Kellermann also advises CISO not to buy any security product in a perpetual mode, opting instead for software-as-a-service to gain more flexibility as well as to better keep pace with future innovations.

CISOs should also ensure that their new purchases aren’t singular in purpose, but instead can be integrated into their environment via APIs and ultimately work cohesively with the other security technologies to deliver the insights needed to detect the threats that pose the greatest risks to the organization.

“You need to get down to five or six security controls that allow you to achieve that visibility,” Kellermann adds.

Invest in automation

The high volume of alerts the tools generate also contributes to their underutilization, experts say, noting that security teams are so overwhelmed by the number of alerts that they shut down some detection and alert capabilities just to cope.

It’s a widespread problem.
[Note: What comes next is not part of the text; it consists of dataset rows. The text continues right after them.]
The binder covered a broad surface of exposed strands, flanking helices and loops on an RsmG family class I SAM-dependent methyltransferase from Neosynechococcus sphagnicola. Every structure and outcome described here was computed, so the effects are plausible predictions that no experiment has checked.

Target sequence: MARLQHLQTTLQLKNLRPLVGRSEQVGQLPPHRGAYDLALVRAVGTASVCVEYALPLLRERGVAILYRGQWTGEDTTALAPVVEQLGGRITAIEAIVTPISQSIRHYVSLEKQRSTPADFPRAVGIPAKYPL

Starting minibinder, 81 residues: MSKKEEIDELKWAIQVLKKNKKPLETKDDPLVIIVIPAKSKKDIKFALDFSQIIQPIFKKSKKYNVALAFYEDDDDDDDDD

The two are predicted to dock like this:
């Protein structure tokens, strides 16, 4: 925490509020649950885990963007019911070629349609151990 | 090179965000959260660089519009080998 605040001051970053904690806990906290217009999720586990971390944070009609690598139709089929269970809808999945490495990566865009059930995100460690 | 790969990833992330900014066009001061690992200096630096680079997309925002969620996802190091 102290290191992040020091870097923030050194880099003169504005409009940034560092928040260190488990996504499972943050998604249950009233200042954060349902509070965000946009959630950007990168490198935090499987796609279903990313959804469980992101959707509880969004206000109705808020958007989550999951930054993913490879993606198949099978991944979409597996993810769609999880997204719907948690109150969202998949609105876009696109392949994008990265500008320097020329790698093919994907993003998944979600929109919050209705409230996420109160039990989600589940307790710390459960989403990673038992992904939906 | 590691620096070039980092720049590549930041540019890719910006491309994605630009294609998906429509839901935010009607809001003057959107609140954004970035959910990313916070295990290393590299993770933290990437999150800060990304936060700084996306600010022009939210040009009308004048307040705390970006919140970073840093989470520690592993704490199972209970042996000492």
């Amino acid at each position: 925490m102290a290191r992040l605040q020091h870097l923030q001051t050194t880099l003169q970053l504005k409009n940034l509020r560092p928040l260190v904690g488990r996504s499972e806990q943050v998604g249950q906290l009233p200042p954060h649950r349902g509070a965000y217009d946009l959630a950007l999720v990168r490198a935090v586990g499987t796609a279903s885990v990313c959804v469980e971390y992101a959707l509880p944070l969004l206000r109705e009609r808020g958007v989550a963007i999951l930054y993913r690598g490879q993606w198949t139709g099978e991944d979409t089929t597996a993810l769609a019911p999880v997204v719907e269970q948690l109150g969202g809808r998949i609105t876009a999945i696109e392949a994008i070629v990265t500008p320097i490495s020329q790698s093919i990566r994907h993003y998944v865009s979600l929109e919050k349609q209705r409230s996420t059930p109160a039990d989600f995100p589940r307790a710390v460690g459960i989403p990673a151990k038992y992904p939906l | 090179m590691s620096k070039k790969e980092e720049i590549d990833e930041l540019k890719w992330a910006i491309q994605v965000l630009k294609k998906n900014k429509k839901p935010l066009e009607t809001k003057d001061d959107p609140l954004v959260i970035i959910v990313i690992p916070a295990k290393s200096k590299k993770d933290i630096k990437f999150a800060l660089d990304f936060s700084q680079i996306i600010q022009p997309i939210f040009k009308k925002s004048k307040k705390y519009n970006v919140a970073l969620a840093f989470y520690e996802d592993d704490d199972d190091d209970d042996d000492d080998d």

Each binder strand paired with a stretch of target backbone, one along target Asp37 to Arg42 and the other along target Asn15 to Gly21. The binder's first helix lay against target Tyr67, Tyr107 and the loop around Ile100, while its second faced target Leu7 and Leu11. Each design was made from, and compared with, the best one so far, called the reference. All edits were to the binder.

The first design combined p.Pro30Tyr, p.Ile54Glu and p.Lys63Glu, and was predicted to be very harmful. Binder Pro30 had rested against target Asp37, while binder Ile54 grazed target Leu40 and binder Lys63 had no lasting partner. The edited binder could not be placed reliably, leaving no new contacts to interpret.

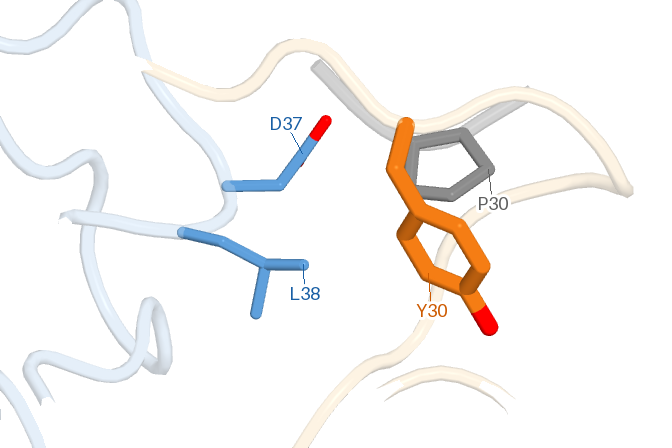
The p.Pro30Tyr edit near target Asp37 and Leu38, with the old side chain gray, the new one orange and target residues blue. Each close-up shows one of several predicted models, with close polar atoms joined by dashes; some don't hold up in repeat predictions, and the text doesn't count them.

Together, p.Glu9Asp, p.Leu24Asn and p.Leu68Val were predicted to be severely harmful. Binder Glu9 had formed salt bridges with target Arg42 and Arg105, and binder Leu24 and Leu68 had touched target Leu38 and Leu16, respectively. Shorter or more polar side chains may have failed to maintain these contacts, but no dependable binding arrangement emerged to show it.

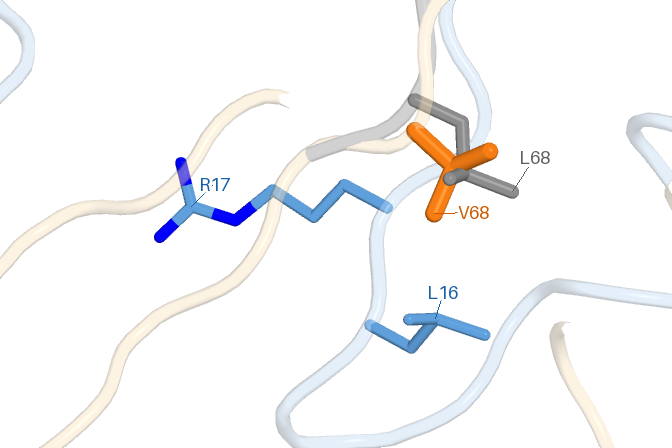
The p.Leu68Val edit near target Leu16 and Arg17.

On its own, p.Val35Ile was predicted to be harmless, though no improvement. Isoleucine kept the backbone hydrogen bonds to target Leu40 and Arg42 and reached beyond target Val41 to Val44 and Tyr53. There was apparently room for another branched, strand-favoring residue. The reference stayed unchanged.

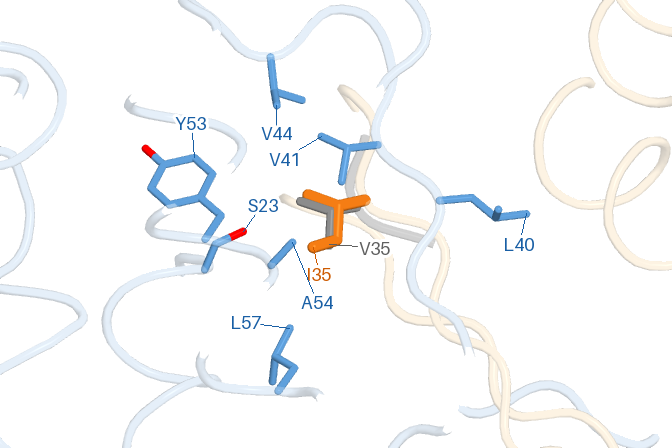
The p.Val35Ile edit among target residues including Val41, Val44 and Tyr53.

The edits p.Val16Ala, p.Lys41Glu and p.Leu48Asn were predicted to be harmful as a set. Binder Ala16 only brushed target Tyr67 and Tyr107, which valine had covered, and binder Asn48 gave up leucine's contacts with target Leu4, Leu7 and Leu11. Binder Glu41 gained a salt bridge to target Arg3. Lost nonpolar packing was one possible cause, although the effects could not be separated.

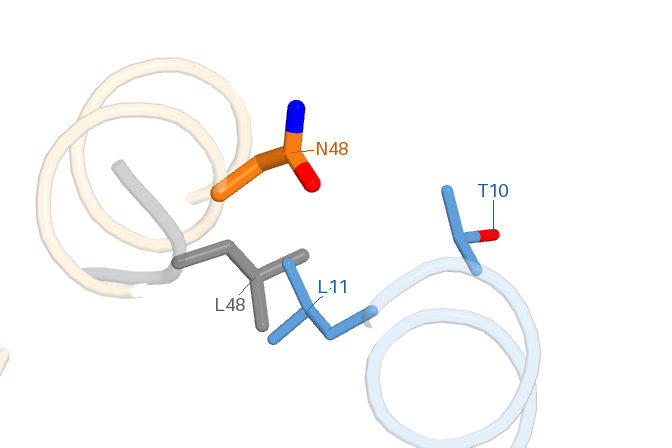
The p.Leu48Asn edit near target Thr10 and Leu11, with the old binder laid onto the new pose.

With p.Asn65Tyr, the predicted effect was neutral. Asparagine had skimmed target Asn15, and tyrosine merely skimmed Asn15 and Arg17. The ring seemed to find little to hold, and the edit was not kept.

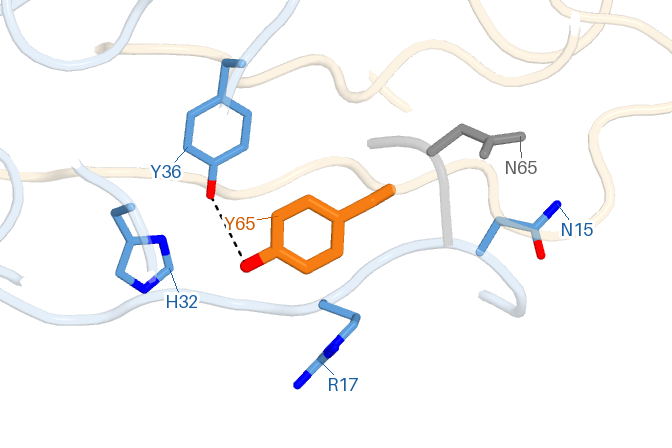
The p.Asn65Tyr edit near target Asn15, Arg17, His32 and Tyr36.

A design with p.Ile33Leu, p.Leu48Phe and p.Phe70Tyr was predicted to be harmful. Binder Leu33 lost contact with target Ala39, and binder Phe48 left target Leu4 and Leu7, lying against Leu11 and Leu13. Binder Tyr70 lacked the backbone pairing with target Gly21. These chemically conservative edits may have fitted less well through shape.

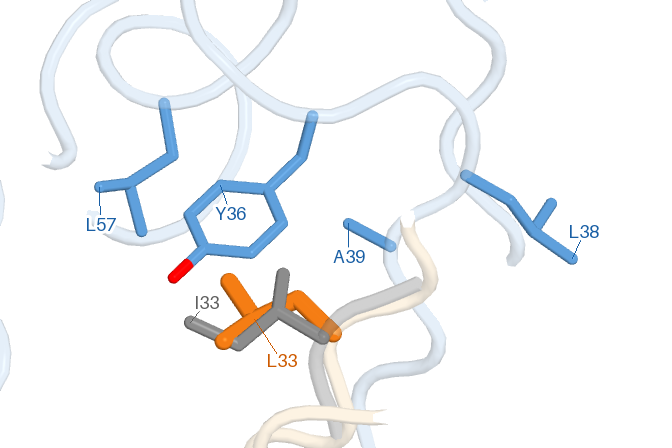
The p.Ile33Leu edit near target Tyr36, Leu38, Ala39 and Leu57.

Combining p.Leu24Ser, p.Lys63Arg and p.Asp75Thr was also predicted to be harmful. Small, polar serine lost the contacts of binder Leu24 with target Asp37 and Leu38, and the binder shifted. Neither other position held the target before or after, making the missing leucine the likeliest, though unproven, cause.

Seventy percent of respondents to a recent survey conducted by Dimensional Research on behalf of Sumo Logic, say that the number of security alerts they receive on a daily basis has at least doubled over the past five years. Moreover, 93% say their security teams could not address all of their security alerts in the same day, and 83% say that their security teams experienced alert fatigue.
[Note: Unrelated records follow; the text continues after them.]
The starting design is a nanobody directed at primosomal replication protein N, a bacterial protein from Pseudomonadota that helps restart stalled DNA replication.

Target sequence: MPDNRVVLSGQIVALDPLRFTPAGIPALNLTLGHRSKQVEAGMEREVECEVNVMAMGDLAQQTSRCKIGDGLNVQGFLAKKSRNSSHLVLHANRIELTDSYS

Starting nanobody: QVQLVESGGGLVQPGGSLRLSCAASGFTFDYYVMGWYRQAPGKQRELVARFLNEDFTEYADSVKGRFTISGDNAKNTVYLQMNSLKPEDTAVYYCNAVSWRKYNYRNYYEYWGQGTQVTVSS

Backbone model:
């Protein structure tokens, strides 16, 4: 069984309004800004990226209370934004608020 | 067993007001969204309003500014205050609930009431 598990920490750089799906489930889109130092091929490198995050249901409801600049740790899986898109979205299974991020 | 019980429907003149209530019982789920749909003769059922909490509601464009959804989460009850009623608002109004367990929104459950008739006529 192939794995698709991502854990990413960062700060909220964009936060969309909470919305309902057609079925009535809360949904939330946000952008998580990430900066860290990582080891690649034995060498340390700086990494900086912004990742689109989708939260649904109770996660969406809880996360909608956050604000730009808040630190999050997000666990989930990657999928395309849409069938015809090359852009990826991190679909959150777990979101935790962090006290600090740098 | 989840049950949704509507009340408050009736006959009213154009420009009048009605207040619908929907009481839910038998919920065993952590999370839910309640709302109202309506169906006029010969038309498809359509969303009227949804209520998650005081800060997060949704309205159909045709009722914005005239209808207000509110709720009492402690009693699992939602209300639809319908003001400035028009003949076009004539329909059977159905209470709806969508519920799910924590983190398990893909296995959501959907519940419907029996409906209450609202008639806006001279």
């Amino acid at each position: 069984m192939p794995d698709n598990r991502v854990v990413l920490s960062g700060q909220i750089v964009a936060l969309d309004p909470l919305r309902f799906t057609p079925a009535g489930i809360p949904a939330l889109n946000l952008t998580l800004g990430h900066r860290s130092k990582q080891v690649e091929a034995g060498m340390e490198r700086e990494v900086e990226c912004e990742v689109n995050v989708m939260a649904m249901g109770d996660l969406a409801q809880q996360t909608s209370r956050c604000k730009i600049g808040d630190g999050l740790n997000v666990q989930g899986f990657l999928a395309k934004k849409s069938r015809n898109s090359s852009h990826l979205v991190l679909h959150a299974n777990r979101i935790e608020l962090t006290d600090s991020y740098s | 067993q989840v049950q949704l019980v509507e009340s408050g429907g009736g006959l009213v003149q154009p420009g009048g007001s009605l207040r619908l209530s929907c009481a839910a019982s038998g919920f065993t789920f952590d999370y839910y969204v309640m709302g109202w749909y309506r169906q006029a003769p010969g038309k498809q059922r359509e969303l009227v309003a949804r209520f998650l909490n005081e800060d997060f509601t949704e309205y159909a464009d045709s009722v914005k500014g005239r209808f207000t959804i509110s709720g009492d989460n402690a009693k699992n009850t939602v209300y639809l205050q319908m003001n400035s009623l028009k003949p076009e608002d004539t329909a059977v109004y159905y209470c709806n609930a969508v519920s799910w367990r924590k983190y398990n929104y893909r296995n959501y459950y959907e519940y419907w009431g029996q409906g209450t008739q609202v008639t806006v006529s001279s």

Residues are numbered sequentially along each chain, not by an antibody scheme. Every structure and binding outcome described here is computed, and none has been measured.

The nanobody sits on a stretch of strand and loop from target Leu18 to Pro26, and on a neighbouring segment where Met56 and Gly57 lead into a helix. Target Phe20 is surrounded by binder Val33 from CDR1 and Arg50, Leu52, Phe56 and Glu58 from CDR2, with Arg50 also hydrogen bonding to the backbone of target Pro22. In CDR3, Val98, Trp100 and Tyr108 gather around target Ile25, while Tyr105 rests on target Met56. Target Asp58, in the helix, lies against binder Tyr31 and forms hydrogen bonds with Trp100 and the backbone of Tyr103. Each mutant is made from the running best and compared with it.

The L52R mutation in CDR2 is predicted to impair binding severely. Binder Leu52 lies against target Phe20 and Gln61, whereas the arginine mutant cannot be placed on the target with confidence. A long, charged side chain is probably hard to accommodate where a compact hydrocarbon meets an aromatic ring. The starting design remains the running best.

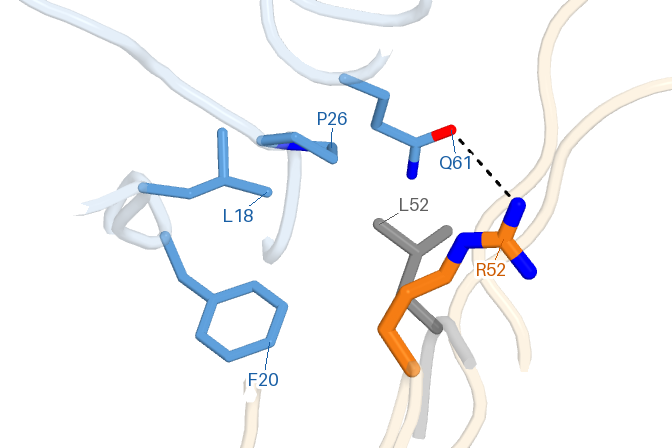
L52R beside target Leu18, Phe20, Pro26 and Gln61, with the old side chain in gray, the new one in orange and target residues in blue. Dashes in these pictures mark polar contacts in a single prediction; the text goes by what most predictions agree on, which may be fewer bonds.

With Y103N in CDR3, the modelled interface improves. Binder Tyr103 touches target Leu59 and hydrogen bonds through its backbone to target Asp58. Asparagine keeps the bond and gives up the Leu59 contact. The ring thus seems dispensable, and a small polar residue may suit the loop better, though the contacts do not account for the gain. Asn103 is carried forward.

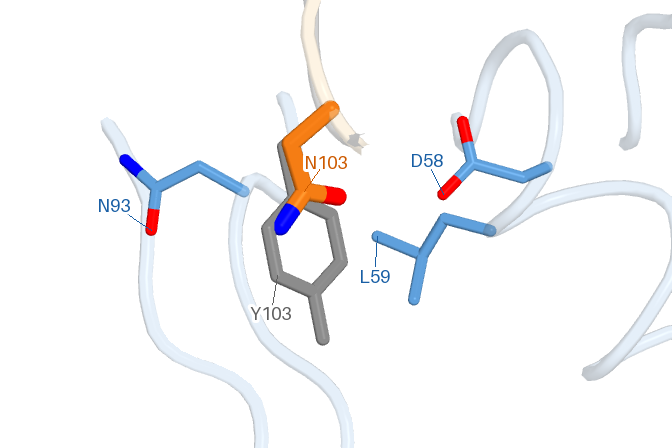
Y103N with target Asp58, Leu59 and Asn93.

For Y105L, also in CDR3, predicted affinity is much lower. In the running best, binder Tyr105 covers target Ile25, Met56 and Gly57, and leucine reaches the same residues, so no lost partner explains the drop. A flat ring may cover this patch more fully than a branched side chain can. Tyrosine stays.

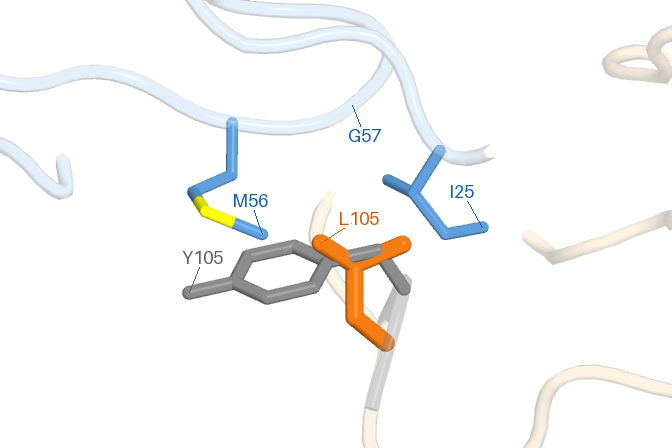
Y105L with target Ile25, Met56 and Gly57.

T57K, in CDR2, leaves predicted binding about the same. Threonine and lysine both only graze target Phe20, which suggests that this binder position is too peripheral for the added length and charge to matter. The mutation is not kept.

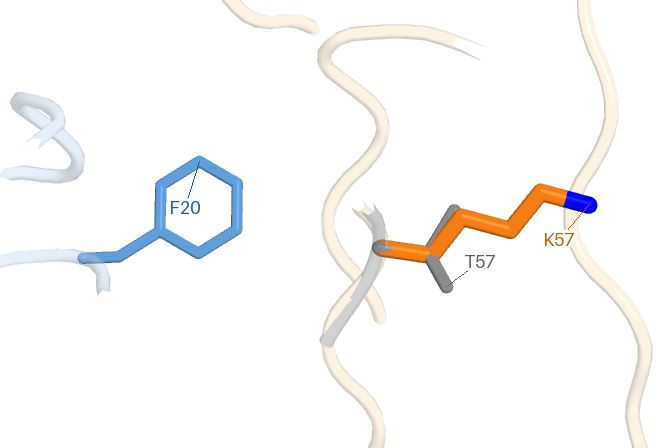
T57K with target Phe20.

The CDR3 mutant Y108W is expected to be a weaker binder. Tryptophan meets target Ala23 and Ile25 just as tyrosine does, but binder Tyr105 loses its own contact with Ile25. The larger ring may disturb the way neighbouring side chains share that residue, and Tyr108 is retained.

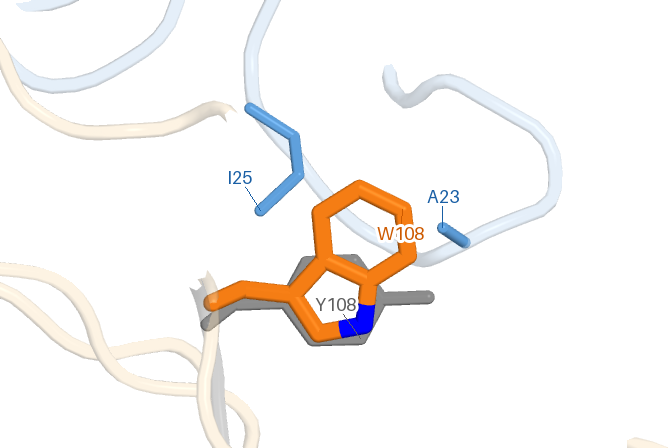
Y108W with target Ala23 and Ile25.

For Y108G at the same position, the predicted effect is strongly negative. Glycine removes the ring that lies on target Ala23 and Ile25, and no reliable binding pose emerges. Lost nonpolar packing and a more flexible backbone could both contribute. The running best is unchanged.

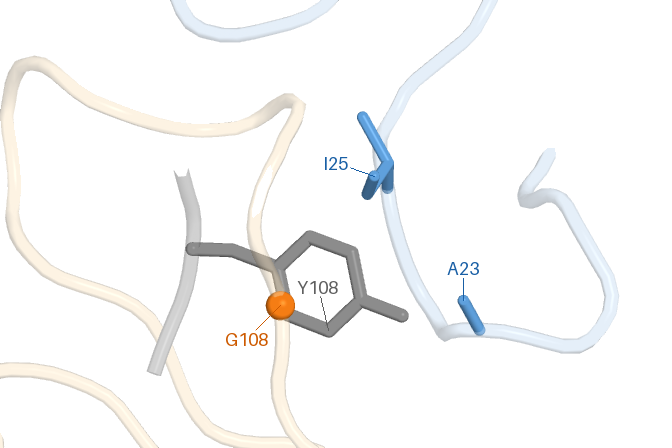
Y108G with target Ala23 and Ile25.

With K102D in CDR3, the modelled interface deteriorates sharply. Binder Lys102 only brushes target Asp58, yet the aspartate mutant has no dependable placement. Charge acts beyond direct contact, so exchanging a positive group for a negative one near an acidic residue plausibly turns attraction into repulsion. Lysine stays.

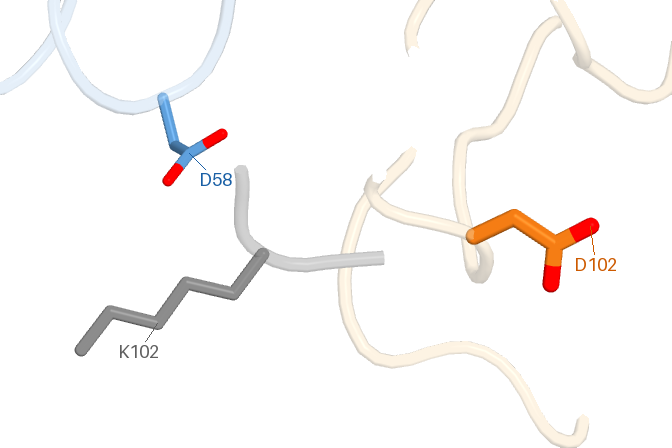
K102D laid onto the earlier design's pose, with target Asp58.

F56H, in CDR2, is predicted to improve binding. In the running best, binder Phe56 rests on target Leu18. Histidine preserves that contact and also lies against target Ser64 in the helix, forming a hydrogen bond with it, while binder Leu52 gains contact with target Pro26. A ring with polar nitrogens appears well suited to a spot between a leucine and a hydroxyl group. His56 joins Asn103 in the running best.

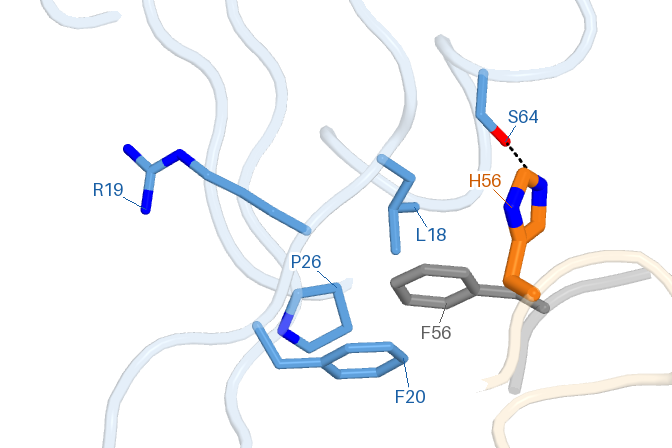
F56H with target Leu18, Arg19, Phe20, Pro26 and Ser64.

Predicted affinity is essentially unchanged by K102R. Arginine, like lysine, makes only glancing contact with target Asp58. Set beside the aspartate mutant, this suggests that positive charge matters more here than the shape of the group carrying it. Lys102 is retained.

To counteract that fatigue, Kronick advises CISOs to automate as much of the process as possible so staff can investigate only the truly troublesome alerts.

Kronick further notes that implementing automation not only helps CISOs maximize the value of the technologies they’ve already deployed, it also has the more significant benefit of improving their overall security posture.

Build partnerships

Maarten Van Horenbeeck, the CISO of software company Zendesk, calls out two cases where underuse is indicative of a problem.

One is when the security team purchases a tool and implements it within its own realm of control when the team would be better off partnering across the business and getting other teams to adopt it. “This often affects security assessment tools,” he says. “In order to be effective, security teams need to drastically outsource security capability and foster knowledge across the business, including sharing the capabilities of many of the tools they use,” he adds.

Another is when the security team doesn’t fully understand a tool’s capabilities and thus doesn’t use it to its full effectiveness—a scenario that can be improved by partnering better with the vendor.

“This can happen when the security team doesn’t see the vendor as a way of bringing in deeper, external expertise to build out a better security posture. Any time we bring in a security vendor, we’re not just looking for a tool, but we’re looking to deepen the effectiveness of our security program in an area where the vendor is the expert, not us. That requires us to build a lot of trust with the vendor and their team,” he adds.

Put effectiveness first

Although security teams should ensure they make the most out of their existing technologies to avoid unintentional redundancies and unnecessary spending, Daswani cautions against making the maximum utilization of tools as a metric for success.

Yes, he says, CISOs should avoid “a bunch of half-baked implementations of security measures. But the primary metric should be the effectiveness of the counter you have. If you have employed countermeasures and you’re showing 99.9 percent effectiveness against the [identified threats to your organization], it may not matter if you haven’t used every single feature. I do think more features will help with countermeasures, but the real metric is still effectiveness. The secondary metric is utilization.”